The results show that compared to wild-type mice, F9 KO mice have significantly prolonged activated partial thromboplastin time (APTT), indicating coagulation dysfunction and extended bleeding time, similar to the phenotype of the classic F9 KO disease model.^[5] Furthermore, there are no significant differences in prothrombin time (PT), thrombin time (TT), and fibrinogen (FIB) between F9 KO mice and wild-type mice, aligning with the characteristics of coagulation parameter changes in clinical Hemophilia B patients.^[6]

Cyagen Hematopoietic Disease Models: Mice, Rats, and more!

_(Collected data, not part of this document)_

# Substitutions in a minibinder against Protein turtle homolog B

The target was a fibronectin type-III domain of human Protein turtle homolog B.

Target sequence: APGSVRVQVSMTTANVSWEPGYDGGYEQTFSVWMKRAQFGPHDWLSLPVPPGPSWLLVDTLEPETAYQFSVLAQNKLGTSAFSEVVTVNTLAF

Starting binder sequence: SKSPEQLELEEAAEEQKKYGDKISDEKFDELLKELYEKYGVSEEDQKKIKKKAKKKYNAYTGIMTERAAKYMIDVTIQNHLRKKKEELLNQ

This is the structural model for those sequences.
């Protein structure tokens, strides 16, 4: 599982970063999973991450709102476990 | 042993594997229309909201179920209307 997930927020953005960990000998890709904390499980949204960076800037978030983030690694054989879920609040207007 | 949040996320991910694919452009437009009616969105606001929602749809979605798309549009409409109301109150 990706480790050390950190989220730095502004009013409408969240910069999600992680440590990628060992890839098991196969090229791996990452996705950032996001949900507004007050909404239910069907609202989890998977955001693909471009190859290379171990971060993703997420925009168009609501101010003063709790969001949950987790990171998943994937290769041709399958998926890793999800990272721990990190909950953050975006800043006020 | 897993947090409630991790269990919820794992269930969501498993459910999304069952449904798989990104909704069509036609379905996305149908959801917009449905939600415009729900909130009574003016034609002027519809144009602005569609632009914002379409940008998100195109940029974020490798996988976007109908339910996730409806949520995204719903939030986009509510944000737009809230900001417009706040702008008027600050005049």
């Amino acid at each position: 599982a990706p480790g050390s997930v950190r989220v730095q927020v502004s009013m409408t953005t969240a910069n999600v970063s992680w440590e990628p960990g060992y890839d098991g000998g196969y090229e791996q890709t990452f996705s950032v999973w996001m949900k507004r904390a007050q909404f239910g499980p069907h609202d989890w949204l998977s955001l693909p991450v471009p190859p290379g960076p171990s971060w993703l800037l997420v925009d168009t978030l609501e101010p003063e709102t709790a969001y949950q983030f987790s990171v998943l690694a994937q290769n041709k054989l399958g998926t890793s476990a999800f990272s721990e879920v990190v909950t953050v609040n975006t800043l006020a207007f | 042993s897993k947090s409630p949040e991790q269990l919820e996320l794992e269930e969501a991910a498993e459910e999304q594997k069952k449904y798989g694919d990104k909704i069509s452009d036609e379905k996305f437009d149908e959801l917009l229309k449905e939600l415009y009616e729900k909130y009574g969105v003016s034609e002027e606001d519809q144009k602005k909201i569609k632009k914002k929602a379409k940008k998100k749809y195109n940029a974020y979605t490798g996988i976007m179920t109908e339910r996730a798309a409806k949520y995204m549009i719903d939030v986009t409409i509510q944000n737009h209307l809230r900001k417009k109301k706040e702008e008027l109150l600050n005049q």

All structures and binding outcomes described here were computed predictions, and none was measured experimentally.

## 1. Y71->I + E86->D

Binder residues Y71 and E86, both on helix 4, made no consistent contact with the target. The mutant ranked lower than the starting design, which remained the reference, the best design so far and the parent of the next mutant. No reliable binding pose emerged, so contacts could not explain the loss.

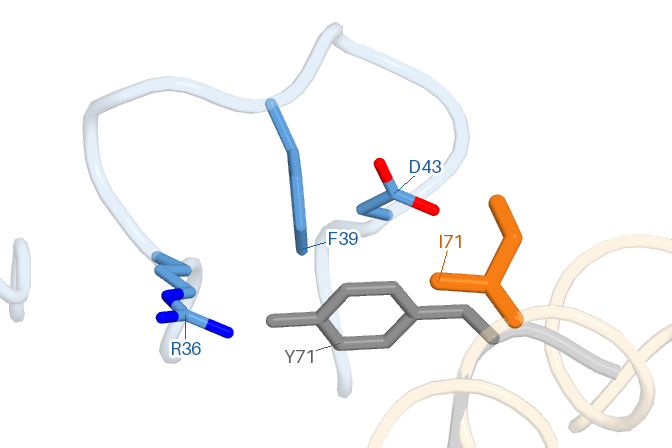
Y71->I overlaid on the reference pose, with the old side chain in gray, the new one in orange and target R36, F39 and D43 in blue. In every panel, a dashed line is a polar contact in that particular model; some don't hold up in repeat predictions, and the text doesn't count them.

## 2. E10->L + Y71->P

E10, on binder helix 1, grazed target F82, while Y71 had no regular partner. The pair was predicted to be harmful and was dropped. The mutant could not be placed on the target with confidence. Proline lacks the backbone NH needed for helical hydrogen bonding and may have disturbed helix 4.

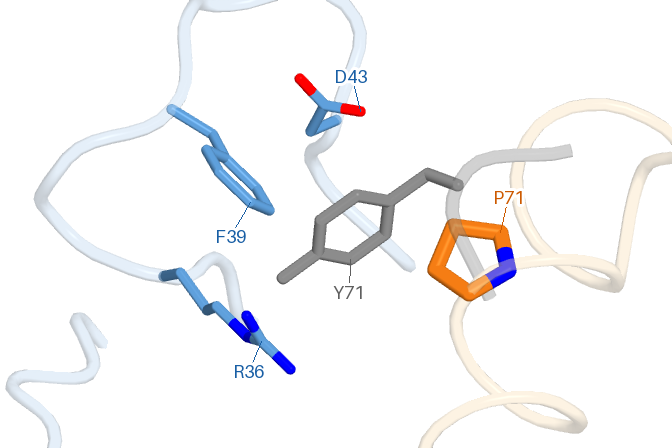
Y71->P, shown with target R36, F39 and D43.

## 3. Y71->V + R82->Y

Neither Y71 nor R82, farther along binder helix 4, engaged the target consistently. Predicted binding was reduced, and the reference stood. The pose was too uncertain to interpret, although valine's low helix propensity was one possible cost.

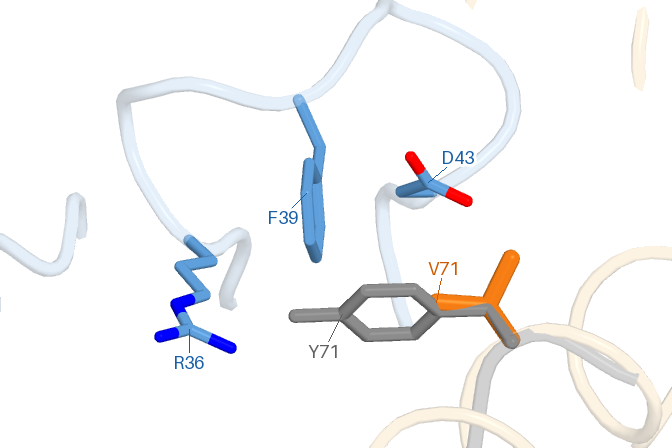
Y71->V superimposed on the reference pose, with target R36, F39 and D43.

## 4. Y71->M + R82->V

In addition to Hemophilia B, Cyagen has developed a range of genetically modified models for preclinical hematology research across a range of hematopoietic diseases – especially rare blood disorders – including gene knockouts (KOs), gene knock-ins (KIs), and point mutations (PMs). Furthermore, we can customize or collaboratively develop models based on your research requirements, such as developing mutation models with relevance for human disease pathogenicity. If you are interested in our blood disorder related models or wish to collaborate with us to develop models that meet your research needs, please contact us today for a free consultation and quote!

References

[1] Goodeve AC. Hemophilia B: molecular pathogenesis and mutation analysis. J Thromb Haemost. 2015 Jul;13(7):1184-95.

[2] Merck Manuals Professional Edition. Hemophilia - Hematology and Oncology - MSD Manual Professional Edition. [Online] Available at: https://www.msdmanuals.com/en-in/professional/hematology-and-oncology/coagulation-disorders/hemophilia [Accessed 12 Dec. 2023].

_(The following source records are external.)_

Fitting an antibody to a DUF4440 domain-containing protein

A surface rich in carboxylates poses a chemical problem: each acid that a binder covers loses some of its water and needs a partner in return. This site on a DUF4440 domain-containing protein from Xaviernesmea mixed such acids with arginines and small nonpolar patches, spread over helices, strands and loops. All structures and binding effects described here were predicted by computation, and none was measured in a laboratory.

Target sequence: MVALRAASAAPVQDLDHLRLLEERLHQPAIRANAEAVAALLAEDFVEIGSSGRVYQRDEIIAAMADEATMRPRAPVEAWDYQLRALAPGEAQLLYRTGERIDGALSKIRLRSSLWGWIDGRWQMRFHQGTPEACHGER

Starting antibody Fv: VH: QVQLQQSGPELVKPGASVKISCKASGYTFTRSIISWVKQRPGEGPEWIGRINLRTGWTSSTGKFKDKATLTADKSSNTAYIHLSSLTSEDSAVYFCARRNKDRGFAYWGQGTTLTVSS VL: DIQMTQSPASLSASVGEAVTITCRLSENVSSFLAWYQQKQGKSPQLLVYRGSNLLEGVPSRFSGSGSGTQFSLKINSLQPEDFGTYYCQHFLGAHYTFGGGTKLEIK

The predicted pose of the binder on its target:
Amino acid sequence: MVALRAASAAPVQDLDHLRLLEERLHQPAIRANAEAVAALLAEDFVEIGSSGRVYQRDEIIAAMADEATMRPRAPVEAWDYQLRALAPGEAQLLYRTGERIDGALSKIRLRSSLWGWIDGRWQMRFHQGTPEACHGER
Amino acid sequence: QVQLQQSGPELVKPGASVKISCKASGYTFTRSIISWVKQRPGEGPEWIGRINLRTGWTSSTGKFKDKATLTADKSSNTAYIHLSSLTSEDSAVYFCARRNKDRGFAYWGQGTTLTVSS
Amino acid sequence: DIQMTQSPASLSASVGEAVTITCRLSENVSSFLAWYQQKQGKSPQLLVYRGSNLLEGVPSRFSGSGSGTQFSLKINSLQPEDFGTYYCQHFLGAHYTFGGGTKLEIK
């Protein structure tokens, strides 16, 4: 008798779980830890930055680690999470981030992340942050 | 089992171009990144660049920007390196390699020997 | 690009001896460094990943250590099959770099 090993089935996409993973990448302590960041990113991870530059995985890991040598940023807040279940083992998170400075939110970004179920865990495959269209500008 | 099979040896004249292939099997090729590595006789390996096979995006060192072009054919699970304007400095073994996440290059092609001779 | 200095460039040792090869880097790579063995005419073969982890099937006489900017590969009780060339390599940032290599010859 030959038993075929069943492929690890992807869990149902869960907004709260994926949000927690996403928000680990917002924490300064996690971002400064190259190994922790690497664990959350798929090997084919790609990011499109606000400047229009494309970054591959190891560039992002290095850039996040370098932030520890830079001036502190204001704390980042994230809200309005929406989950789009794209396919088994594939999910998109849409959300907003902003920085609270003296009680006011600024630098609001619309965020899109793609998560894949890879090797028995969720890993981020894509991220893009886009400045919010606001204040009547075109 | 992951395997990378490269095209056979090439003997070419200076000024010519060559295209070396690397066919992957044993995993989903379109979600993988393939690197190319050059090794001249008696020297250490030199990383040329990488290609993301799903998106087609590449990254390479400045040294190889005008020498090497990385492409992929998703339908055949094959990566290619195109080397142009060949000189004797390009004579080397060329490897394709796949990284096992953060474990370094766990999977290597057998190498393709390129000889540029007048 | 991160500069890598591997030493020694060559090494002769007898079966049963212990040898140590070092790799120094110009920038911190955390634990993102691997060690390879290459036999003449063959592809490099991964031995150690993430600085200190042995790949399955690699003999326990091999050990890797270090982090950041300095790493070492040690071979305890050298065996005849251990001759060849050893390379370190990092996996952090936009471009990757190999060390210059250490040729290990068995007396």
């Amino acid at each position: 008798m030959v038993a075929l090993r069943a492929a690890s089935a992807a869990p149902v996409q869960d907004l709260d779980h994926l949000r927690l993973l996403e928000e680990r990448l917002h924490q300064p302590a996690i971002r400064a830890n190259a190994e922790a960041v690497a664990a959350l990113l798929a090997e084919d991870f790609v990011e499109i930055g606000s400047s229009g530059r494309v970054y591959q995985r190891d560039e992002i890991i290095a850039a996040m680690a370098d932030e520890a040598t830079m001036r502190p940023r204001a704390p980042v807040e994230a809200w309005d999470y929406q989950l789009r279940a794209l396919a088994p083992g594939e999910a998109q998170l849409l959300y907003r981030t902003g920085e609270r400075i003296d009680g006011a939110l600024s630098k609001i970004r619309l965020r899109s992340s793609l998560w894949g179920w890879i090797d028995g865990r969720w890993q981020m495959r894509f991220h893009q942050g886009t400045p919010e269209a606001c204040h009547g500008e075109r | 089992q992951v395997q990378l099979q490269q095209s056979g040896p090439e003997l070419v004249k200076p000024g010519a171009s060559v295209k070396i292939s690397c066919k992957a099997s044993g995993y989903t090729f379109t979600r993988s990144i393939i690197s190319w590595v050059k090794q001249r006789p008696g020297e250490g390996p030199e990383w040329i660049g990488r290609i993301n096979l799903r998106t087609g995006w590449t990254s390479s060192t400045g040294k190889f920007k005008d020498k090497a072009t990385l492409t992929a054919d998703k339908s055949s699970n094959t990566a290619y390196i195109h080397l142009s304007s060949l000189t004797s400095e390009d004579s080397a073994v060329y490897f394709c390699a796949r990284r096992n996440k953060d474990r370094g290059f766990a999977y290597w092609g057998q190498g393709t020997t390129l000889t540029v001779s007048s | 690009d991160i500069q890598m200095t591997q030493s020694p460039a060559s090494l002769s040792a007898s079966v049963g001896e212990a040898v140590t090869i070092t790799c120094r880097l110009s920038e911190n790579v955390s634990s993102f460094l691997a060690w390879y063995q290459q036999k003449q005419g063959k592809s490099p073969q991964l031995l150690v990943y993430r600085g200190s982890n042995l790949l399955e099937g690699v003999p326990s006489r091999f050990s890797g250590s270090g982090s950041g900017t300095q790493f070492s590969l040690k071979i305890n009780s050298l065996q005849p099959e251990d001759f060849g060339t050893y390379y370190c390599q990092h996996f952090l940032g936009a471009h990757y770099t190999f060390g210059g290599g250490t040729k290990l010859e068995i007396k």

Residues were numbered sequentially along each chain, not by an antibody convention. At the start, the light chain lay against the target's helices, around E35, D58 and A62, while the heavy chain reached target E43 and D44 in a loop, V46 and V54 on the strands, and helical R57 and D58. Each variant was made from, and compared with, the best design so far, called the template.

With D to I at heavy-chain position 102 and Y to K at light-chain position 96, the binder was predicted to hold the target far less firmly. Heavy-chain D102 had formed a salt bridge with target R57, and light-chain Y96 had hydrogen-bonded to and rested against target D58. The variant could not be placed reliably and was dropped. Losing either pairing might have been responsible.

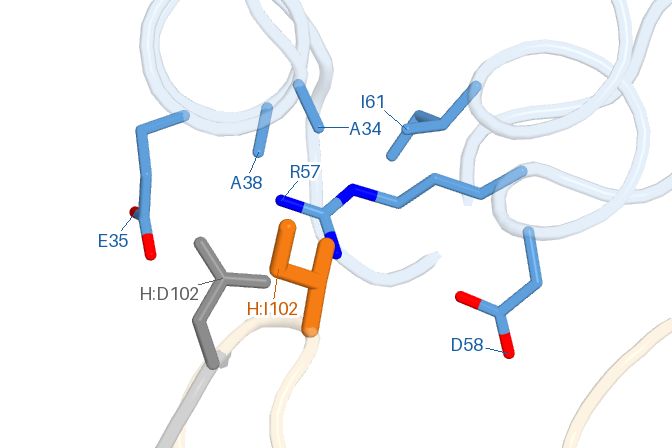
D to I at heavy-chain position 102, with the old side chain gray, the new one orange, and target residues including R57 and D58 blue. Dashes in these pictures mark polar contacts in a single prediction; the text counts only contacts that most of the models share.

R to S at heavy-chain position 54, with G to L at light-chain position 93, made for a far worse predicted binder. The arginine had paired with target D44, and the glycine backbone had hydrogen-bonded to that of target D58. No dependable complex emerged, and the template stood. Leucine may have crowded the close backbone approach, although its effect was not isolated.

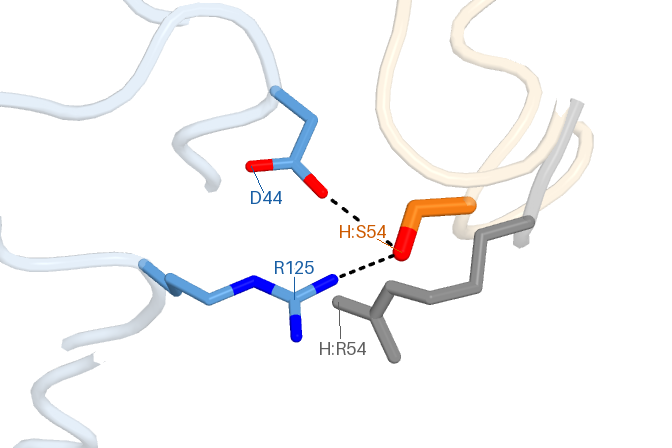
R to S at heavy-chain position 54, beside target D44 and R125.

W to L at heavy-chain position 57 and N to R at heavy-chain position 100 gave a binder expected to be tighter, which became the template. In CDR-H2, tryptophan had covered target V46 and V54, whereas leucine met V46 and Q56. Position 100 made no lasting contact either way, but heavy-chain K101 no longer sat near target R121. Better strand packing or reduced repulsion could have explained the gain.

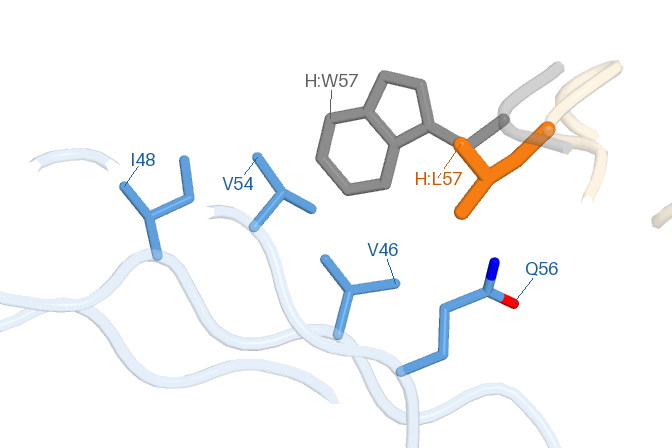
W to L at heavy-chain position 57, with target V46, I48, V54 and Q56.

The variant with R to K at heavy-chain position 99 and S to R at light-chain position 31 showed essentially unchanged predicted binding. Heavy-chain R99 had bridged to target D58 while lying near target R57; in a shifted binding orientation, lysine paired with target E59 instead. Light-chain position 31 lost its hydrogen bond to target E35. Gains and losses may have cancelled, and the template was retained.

[3] Soroka AB, Feoktistova SG, Mityaeva ON, Volchkov PY. Gene Therapy Approaches for the Treatment of Hemophilia B. International Journal of Molecular Sciences. 2023; 24(13):10766.

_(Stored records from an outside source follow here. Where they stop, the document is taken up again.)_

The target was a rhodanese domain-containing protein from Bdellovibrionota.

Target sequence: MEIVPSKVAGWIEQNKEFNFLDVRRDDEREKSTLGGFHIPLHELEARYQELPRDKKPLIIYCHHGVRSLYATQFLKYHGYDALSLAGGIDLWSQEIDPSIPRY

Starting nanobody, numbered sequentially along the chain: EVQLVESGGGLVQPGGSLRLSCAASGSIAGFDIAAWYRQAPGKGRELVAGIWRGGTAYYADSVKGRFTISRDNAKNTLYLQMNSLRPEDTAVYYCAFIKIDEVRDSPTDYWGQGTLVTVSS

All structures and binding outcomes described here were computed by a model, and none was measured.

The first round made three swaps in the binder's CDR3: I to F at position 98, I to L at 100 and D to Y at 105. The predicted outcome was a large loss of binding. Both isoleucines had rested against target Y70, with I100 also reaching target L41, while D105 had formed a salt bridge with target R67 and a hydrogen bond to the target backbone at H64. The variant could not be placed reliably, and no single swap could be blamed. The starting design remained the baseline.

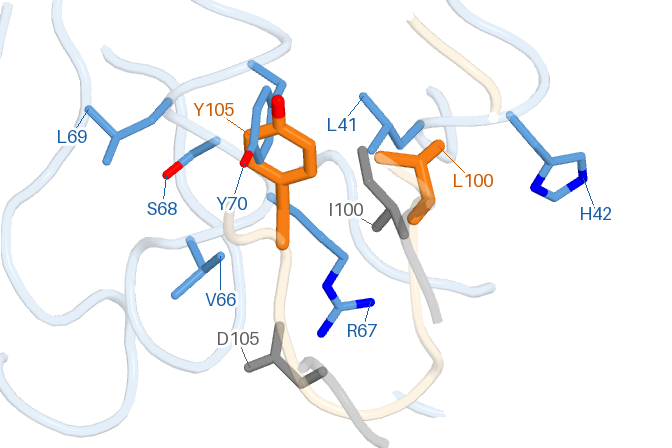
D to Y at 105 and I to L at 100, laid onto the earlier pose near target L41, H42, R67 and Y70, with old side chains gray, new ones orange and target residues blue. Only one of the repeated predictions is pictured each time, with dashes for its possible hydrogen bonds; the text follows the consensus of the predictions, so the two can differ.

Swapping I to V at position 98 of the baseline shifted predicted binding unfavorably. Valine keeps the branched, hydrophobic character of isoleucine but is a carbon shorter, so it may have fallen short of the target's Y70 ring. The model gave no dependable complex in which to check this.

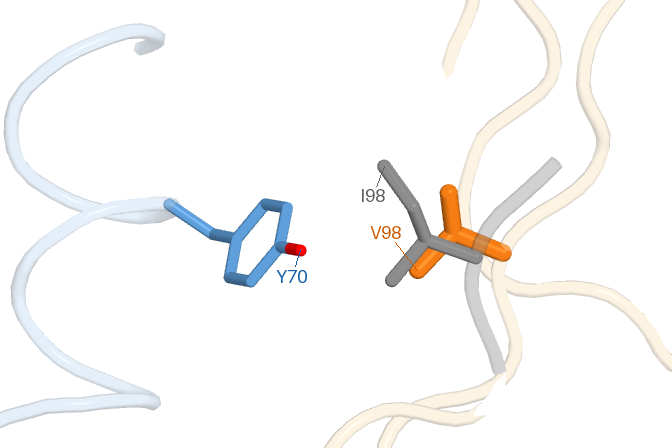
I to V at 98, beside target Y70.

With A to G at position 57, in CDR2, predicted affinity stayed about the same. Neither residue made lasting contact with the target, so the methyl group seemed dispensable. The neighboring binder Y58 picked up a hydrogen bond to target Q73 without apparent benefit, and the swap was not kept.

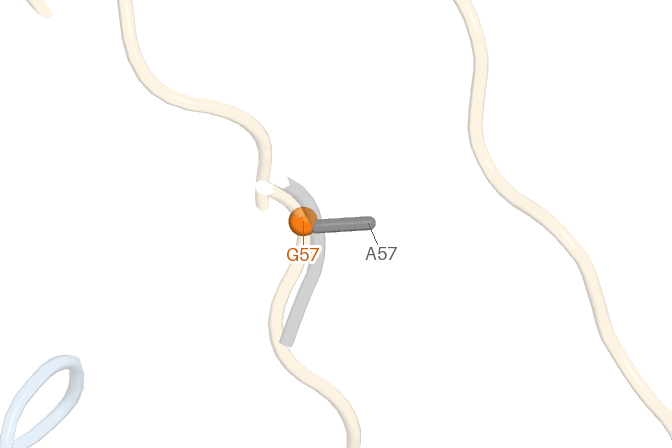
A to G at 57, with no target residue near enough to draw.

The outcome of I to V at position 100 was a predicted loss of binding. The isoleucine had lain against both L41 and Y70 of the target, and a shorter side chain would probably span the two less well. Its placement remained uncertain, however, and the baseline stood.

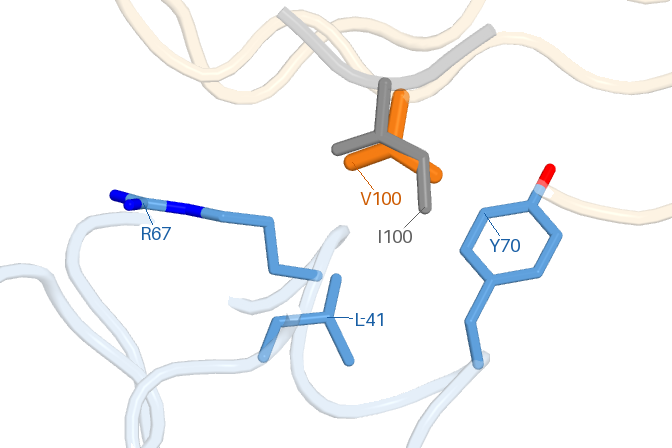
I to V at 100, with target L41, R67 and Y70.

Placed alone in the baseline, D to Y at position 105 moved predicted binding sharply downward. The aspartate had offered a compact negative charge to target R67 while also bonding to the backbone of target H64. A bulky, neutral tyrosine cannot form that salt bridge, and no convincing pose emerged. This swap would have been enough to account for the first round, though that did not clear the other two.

[4] Centers for Disease Control and Prevention. Community Counts Registry Report – Males with Hemophilia 2014–2017. [Online] Available at: https://www.cdc.gov/ncbddd/hemophilia/communitycounts/registry-report-males/diagnosis.html

[5] Wang L, Zoppè M, Hackeng TM, Griffin JH, Lee KF, Verma IM. A factor IX-deficient mouse model for hemophilia B gene therapy. Proc Natl Acad Sci U S A. 1997 Oct 14;94(21):11563-6.

[6] Thrombosis and Hemostasis Group, Hematology Society of Chinese Medical Association; Hemophilia Treatment Center Collaborative Network of China. [Consensus of Chinese expert on the diagnosis and treatment of hemophilia (version 2017)]. Zhonghua Xue Ye Xue Za Zhi. 2017 May 14;38(5):364-370. Chinese.